Drinking enough water will ensure your body replenishes the fluids lost when sweating in the heat and will help to prevent dehydration and heatstroke. When working out in hot weather, it is advised that you drink 1 cup of water every 15-20 minutes. Drinking at shorter intervals is more effective than drinking large amounts infrequently.
Another method for increasing water intake is to eat more fruit with a high water content. Below is a list of the best hydrating fruits-
Fruits with high water content:
Watermelon – up to 91% water
Strawberries – up to 91% water
Grapefruit – up to 91% water
Peaches – up to 89% water
Blackberries- up to 88% water
Plan Workouts Carefully During Hot Temperatures
Train sensibly and avoid the hottest time of the day, don’t train in direct sunlight. Many people find training outside too unbearable in extreme heat and may prefer to train indoors with the air conditioning on/ windows open.

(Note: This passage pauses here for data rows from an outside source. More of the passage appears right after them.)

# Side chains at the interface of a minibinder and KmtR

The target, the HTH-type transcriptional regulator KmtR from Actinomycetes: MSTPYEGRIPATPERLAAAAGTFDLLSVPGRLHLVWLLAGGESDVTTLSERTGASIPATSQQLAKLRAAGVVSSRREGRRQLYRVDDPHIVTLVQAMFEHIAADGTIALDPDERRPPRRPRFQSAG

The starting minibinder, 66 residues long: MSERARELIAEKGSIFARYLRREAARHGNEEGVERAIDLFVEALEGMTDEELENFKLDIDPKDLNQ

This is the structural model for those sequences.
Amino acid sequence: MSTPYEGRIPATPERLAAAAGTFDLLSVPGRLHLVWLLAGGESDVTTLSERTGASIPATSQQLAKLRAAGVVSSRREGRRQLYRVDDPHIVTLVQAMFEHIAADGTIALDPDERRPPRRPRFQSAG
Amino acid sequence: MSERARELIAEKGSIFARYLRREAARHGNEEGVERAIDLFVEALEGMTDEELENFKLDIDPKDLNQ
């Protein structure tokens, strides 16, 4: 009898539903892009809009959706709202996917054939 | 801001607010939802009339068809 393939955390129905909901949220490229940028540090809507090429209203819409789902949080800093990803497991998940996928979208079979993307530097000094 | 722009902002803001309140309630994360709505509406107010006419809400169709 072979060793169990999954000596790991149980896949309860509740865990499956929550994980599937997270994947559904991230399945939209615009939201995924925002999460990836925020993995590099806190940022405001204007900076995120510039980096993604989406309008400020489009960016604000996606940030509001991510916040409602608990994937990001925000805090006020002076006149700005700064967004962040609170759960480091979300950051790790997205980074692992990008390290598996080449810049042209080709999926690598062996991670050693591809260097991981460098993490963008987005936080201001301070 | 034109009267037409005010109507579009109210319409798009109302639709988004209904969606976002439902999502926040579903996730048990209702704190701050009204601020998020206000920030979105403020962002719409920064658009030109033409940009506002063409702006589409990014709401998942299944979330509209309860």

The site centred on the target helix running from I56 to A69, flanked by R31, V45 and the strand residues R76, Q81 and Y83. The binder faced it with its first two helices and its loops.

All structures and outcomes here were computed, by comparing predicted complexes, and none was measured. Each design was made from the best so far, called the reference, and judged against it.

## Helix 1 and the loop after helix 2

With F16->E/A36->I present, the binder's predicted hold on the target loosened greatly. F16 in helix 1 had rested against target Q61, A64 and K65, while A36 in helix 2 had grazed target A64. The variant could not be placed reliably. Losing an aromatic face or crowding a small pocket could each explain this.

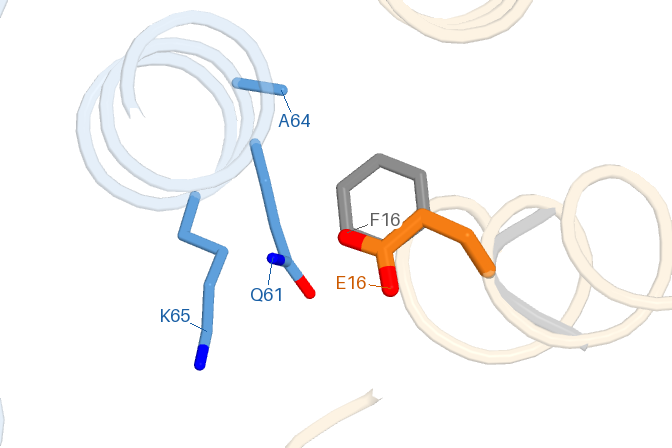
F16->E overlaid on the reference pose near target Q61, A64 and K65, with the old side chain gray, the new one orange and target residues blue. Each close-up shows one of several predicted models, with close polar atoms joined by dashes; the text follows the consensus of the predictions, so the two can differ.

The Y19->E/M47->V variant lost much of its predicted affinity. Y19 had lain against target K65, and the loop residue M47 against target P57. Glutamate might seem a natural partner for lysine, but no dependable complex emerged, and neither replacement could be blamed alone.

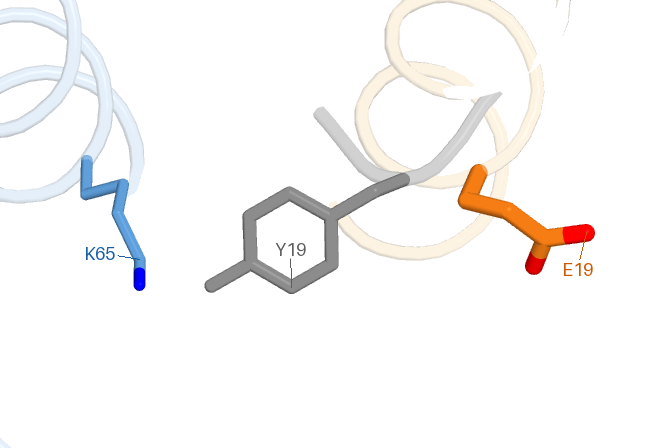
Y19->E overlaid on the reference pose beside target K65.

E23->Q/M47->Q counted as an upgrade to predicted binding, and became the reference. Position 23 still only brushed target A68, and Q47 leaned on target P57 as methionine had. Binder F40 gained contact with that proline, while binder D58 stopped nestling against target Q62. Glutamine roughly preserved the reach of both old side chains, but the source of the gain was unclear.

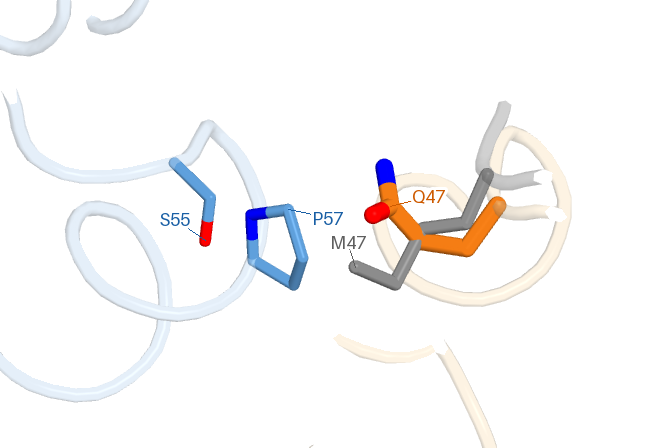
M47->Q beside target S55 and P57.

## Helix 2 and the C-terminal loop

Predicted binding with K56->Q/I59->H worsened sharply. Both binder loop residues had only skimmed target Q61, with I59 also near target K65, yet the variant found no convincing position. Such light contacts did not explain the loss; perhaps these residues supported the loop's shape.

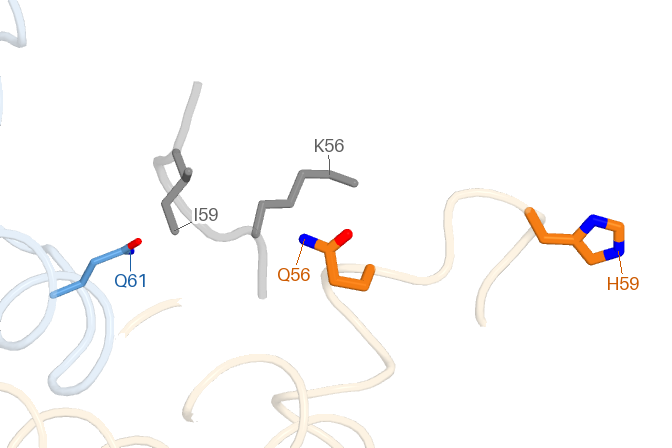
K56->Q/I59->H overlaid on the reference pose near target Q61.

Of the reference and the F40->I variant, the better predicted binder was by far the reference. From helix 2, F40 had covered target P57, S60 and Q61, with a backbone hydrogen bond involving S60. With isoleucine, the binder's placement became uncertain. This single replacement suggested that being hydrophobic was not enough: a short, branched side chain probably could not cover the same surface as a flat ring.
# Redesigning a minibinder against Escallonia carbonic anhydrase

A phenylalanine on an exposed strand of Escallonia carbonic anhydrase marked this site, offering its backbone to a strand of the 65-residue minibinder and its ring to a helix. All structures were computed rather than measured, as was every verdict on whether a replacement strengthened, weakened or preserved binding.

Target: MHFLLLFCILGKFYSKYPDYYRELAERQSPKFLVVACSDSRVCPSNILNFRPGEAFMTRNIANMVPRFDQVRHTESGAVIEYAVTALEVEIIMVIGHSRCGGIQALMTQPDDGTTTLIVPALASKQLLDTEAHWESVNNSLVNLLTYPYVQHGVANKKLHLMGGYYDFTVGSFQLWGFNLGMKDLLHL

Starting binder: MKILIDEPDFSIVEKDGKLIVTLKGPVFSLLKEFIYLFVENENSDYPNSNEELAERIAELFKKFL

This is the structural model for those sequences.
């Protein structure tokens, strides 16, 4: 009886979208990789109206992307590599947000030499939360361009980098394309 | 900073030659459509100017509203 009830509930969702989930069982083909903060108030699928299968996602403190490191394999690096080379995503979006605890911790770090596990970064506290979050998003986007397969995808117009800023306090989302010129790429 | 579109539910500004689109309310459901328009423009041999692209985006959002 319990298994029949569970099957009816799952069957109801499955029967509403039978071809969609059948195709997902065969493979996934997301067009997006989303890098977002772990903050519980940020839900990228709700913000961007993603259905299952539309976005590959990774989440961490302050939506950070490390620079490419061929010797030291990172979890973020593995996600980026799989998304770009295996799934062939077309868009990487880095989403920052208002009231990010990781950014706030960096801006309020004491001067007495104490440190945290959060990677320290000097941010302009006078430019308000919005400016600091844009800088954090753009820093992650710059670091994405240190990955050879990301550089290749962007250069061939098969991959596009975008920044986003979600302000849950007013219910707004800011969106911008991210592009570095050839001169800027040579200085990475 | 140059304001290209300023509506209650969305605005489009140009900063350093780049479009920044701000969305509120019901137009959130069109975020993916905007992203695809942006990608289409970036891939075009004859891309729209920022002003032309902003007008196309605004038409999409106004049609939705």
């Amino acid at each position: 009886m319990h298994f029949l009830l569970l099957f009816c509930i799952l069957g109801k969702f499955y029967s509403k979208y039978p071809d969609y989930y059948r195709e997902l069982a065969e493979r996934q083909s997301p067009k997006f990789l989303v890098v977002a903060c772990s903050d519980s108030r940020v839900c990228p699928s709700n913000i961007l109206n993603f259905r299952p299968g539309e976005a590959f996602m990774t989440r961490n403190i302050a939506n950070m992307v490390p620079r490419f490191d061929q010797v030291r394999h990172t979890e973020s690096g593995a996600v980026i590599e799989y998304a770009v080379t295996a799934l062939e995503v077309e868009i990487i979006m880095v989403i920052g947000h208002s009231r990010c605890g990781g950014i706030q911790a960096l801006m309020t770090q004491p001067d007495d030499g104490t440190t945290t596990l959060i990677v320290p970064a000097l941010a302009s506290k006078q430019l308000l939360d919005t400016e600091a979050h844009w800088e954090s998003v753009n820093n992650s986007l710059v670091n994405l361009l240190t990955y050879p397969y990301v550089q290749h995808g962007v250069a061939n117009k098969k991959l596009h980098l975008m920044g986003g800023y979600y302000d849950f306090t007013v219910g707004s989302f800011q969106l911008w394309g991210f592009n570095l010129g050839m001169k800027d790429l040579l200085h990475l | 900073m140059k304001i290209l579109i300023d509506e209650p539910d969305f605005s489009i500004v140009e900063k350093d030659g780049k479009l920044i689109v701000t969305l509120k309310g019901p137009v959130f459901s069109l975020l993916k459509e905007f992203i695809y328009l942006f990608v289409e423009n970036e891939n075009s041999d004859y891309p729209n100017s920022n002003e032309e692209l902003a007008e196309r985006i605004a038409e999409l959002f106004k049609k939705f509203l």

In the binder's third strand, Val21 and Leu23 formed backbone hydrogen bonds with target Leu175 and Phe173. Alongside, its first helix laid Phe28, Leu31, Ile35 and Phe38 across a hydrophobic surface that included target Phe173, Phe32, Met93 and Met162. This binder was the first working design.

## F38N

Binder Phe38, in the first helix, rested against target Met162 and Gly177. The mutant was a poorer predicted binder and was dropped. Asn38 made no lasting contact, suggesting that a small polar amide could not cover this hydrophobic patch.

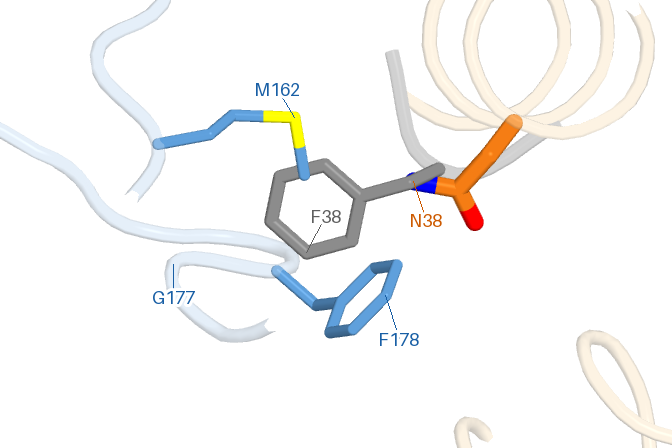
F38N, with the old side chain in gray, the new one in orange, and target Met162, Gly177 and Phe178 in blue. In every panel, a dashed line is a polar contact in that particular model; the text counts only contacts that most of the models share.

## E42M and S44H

Yes 50. This will protect you from 98% of UVB rays and help to prevent sunburn . Sunburn can actually cause heat exhaustion and a number of symptoms such as headache, nausea and fever like chills.
According to the heat index of course. There are risks associated with training in the heat, however if you are sensible and take precautions why not take the opportunity to do more outdoor sports? That being said, make sure the heat is not too intense. Any hotter than 32 degrees Celsius is really too hot to be training outside, extreme caution would be needed. When the temperatures are high, there is an increased risk of serious heat-related illnesses.
Wear Light Clothing
Make exercise more bearable and wear lightweight clothing, thin materials. This will keep you cooler. Use natural fibre fabrics; cotton, linen and silk work best in absorbing sweat and allow the skin to breath. Synthetic fibres retain heat and poorly absorb sweat, increasing your body temperature. Also it is well known that the colour of your clothing can impact how hot you get, Black is the ultimate heat absorber. It absorbs all light on the visual spectrum. So maybe opt for a white T-shirt…
Cold Showers Before and After
It is advised during heat waves that taking a shower before you train can actually help you to stay cooler during. This process is known as pre cooling, especially effective before cardio. It is said to help increase the body’s capacity for prolonged exercise at higher intensity levels.
You May Wish to Finish with a Cold Shower Also
The cold water will instantly reduces your core temperature, which will make your body work harder to warm itself back up by pumping blood around a lot faster. This cold water submersion process is also known to speed up your metabolism helping you to burn calories at a faster rate.
Stay safe and enjoy the warm weather… whilst it lasts!